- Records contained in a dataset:
>>>>>

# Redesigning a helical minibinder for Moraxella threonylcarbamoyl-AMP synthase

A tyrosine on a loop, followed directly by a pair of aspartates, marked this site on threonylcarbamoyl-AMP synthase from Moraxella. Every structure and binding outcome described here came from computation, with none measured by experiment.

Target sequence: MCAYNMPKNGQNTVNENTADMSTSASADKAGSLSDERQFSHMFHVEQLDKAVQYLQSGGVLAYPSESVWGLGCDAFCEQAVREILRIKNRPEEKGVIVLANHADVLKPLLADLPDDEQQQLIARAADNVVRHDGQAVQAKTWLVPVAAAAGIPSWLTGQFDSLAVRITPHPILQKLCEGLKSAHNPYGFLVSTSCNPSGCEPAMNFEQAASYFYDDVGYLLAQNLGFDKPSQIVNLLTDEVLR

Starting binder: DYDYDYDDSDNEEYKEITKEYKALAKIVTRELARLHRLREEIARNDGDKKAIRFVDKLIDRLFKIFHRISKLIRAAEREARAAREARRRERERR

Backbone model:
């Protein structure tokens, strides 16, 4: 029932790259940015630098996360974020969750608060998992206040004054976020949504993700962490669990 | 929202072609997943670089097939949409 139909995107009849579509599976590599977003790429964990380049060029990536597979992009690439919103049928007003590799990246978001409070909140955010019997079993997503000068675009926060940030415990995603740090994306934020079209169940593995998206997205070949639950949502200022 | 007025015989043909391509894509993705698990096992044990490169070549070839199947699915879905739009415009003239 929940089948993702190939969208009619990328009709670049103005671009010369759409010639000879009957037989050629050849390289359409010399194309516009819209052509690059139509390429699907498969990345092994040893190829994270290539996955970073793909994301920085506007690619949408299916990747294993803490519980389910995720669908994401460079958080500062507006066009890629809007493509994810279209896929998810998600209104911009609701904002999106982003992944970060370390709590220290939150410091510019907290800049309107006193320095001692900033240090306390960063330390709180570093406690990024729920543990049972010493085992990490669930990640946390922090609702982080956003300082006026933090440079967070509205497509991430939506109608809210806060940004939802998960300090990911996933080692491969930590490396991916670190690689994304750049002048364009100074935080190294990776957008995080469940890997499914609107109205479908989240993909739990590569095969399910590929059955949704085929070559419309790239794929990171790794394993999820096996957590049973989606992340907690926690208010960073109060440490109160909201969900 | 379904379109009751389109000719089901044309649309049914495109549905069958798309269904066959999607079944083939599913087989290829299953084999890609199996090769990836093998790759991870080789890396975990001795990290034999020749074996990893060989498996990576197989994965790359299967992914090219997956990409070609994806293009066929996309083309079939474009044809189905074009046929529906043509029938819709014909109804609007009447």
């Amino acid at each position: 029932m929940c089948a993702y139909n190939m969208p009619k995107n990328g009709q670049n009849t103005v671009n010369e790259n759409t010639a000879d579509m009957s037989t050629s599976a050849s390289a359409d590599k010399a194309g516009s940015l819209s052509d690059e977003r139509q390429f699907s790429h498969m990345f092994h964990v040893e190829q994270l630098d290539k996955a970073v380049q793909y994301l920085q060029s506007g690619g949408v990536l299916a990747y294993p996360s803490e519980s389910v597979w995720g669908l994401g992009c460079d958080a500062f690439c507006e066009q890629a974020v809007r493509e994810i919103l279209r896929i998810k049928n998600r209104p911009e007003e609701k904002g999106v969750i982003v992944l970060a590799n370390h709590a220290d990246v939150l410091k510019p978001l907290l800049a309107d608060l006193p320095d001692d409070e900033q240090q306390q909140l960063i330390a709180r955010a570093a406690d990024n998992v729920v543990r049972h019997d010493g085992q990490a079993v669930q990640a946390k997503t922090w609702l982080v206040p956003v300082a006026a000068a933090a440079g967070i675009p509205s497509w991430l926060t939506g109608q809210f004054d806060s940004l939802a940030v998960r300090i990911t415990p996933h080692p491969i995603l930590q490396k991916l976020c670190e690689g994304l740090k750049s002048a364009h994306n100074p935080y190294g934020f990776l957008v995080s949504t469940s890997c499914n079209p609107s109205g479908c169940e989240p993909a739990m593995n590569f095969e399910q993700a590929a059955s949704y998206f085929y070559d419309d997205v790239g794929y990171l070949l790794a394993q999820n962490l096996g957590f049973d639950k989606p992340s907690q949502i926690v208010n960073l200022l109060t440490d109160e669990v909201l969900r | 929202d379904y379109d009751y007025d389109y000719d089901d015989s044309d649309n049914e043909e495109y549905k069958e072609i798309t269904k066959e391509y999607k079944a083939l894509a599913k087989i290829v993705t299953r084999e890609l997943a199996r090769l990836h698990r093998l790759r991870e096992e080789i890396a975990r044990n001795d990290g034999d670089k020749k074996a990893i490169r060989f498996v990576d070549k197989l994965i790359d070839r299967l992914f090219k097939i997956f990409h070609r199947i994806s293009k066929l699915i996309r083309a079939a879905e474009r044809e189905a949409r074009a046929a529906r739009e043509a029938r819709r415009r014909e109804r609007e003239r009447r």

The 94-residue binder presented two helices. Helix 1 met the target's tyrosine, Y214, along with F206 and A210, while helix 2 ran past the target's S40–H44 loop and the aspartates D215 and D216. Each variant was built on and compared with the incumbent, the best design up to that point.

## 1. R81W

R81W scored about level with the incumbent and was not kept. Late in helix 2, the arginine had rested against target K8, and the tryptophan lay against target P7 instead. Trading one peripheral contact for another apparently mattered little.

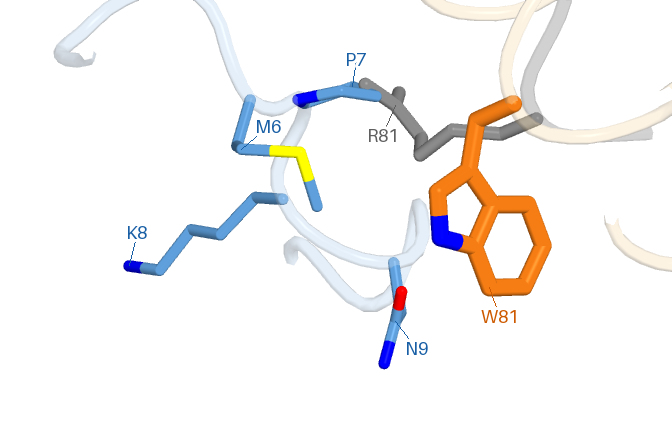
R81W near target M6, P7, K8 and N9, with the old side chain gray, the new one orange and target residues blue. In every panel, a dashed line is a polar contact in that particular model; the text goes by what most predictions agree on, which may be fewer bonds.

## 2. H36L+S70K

<<<<<

- Problem description: Although the records contain pictures, the copy should consist of their text alone, reproduced exactly.

- Your response:
# Redesigning a helical minibinder for Moraxella threonylcarbamoyl-AMP synthase

A tyrosine on a loop, followed directly by a pair of aspartates, marked this site on threonylcarbamoyl-AMP synthase from Moraxella. Every structure and binding outcome described here came from computation, with none measured by experiment.

Target sequence: MCAYNMPKNGQNTVNENTADMSTSASADKAGSLSDERQFSHMFHVEQLDKAVQYLQSGGVLAYPSESVWGLGCDAFCEQAVREILRIKNRPEEKGVIVLANHADVLKPLLADLPDDEQQQLIARAADNVVRHDGQAVQAKTWLVPVAAAAGIPSWLTGQFDSLAVRITPHPILQKLCEGLKSAHNPYGFLVSTSCNPSGCEPAMNFEQAASYFYDDVGYLLAQNLGFDKPSQIVNLLTDEVLR

Starting binder: DYDYDYDDSDNEEYKEITKEYKALAKIVTRELARLHRLREEIARNDGDKKAIRFVDKLIDRLFKIFHRISKLIRAAEREARAAREARRRERERR

Backbone model:
């Protein structure tokens, strides 16, 4: 029932790259940015630098996360974020969750608060998992206040004054976020949504993700962490669990 | 929202072609997943670089097939949409 139909995107009849579509599976590599977003790429964990380049060029990536597979992009690439919103049928007003590799990246978001409070909140955010019997079993997503000068675009926060940030415990995603740090994306934020079209169940593995998206997205070949639950949502200022 | 007025015989043909391509894509993705698990096992044990490169070549070839199947699915879905739009415009003239 929940089948993702190939969208009619990328009709670049103005671009010369759409010639000879009957037989050629050849390289359409010399194309516009819209052509690059139509390429699907498969990345092994040893190829994270290539996955970073793909994301920085506007690619949408299916990747294993803490519980389910995720669908994401460079958080500062507006066009890629809007493509994810279209896929998810998600209104911009609701904002999106982003992944970060370390709590220290939150410091510019907290800049309107006193320095001692900033240090306390960063330390709180570093406690990024729920543990049972010493085992990490669930990640946390922090609702982080956003300082006026933090440079967070509205497509991430939506109608809210806060940004939802998960300090990911996933080692491969930590490396991916670190690689994304750049002048364009100074935080190294990776957008995080469940890997499914609107109205479908989240993909739990590569095969399910590929059955949704085929070559419309790239794929990171790794394993999820096996957590049973989606992340907690926690208010960073109060440490109160909201969900 | 379904379109009751389109000719089901044309649309049914495109549905069958798309269904066959999607079944083939599913087989290829299953084999890609199996090769990836093998790759991870080789890396975990001795990290034999020749074996990893060989498996990576197989994965790359299967992914090219997956990409070609994806293009066929996309083309079939474009044809189905074009046929529906043509029938819709014909109804609007009447």
């Amino acid at each position: 029932m929940c089948a993702y139909n190939m969208p009619k995107n990328g009709q670049n009849t103005v671009n010369e790259n759409t010639a000879d579509m009957s037989t050629s599976a050849s390289a359409d590599k010399a194309g516009s940015l819209s052509d690059e977003r139509q390429f699907s790429h498969m990345f092994h964990v040893e190829q994270l630098d290539k996955a970073v380049q793909y994301l920085q060029s506007g690619g949408v990536l299916a990747y294993p996360s803490e519980s389910v597979w995720g669908l994401g992009c460079d958080a500062f690439c507006e066009q890629a974020v809007r493509e994810i919103l279209r896929i998810k049928n998600r209104p911009e007003e609701k904002g999106v969750i982003v992944l970060a590799n370390h709590a220290d990246v939150l410091k510019p978001l907290l800049a309107d608060l006193p320095d001692d409070e900033q240090q306390q909140l960063i330390a709180r955010a570093a406690d990024n998992v729920v543990r049972h019997d010493g085992q990490a079993v669930q990640a946390k997503t922090w609702l982080v206040p956003v300082a006026a000068a933090a440079g967070i675009p509205s497509w991430l926060t939506g109608q809210f004054d806060s940004l939802a940030v998960r300090i990911t415990p996933h080692p491969i995603l930590q490396k991916l976020c670190e690689g994304l740090k750049s002048a364009h994306n100074p935080y190294g934020f990776l957008v995080s949504t469940s890997c499914n079209p609107s109205g479908c169940e989240p993909a739990m593995n590569f095969e399910q993700a590929a059955s949704y998206f085929y070559d419309d997205v790239g794929y990171l070949l790794a394993q999820n962490l096996g957590f049973d639950k989606p992340s907690q949502i926690v208010n960073l200022l109060t440490d109160e669990v909201l969900r | 929202d379904y379109d009751y007025d389109y000719d089901d015989s044309d649309n049914e043909e495109y549905k069958e072609i798309t269904k066959e391509y999607k079944a083939l894509a599913k087989i290829v993705t299953r084999e890609l997943a199996r090769l990836h698990r093998l790759r991870e096992e080789i890396a975990r044990n001795d990290g034999d670089k020749k074996a990893i490169r060989f498996v990576d070549k197989l994965i790359d070839r299967l992914f090219k097939i997956f990409h070609r199947i994806s293009k066929l699915i996309r083309a079939a879905e474009r044809e189905a949409r074009a046929a529906r739009e043509a029938r819709r415009r014909e109804r609007e003239r009447r």

The 94-residue binder presented two helices. Helix 1 met the target's tyrosine, Y214, along with F206 and A210, while helix 2 ran past the target's S40–H44 loop and the aspartates D215 and D216. Each variant was built on and compared with the incumbent, the best design up to that point.

## 1. R81W

R81W scored about level with the incumbent and was not kept. Late in helix 2, the arginine had rested against target K8, and the tryptophan lay against target P7 instead. Trading one peripheral contact for another apparently mattered little.

R81W near target M6, P7, K8 and N9, with the old side chain gray, the new one orange and target residues blue. In every panel, a dashed line is a polar contact in that particular model; the text goes by what most predictions agree on, which may be fewer bonds.

## 2. H36L+S70K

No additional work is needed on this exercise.